Records from a dataset:
[Start of Attachment]
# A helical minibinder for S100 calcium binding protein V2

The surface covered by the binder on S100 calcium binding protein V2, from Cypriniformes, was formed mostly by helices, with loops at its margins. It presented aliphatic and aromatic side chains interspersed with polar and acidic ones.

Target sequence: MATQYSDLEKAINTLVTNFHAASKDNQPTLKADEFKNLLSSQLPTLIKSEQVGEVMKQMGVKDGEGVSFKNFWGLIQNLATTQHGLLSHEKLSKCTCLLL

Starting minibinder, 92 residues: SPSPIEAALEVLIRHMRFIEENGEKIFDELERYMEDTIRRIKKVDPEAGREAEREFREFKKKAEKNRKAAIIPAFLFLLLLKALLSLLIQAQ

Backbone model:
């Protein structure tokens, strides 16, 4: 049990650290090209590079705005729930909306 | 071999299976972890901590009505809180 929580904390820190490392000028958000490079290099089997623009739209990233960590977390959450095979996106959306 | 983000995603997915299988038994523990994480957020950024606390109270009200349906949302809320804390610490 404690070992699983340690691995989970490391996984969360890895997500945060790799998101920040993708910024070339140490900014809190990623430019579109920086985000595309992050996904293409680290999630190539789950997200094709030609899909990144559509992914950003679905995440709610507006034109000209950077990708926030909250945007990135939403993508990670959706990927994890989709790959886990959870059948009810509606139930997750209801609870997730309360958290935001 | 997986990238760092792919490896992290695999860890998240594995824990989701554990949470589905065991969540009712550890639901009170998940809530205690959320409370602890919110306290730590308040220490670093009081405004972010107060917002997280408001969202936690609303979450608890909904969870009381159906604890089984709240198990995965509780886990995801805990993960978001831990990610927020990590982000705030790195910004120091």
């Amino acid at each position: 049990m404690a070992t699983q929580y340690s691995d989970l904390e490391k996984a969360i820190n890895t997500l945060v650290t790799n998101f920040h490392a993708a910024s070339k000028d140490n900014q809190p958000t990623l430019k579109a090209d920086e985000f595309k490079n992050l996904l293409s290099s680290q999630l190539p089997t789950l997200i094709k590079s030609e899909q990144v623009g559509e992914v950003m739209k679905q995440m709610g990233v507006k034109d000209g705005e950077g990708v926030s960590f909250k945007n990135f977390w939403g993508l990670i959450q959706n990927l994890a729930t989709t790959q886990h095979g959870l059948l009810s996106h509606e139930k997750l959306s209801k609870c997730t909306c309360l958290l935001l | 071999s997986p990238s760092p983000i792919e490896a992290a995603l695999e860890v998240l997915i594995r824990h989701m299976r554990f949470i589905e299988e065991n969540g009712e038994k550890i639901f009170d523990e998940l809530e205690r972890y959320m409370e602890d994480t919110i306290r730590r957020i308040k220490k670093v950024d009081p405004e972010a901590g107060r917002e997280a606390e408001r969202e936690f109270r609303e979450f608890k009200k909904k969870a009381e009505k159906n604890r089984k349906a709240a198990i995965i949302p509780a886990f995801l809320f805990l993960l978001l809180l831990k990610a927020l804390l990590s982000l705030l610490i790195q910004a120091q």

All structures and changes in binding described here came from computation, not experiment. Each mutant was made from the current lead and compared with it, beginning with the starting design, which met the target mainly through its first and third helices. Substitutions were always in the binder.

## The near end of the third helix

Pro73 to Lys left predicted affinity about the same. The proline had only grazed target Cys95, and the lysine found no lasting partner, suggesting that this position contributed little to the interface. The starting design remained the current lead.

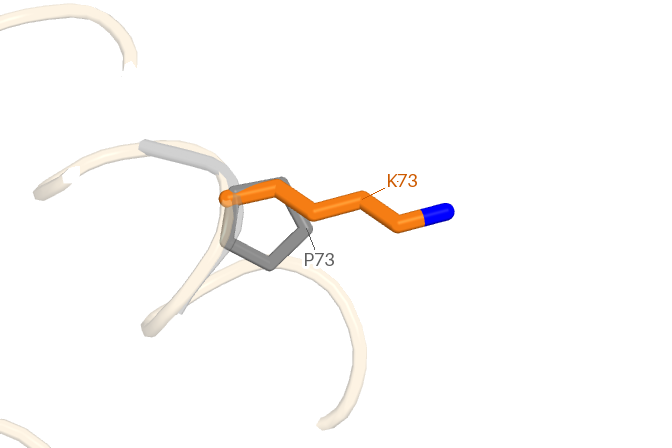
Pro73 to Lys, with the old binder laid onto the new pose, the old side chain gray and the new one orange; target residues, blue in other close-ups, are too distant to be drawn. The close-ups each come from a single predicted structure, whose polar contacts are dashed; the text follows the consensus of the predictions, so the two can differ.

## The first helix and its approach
[End of Attachment]
--- Assignment ---
Look through the entries above and copy each line that has "minibinder" in it.

--- Response to the task ---
# A helical minibinder for S100 calcium binding protein V2
Starting minibinder, 92 residues: SPSPIEAALEVLIRHMRFIEENGEKIFDELERYMEDTIRRIKKVDPEAGREAEREFREFKKKAEKNRKAAIIPAFLFLLLLKALLSLLIQAQ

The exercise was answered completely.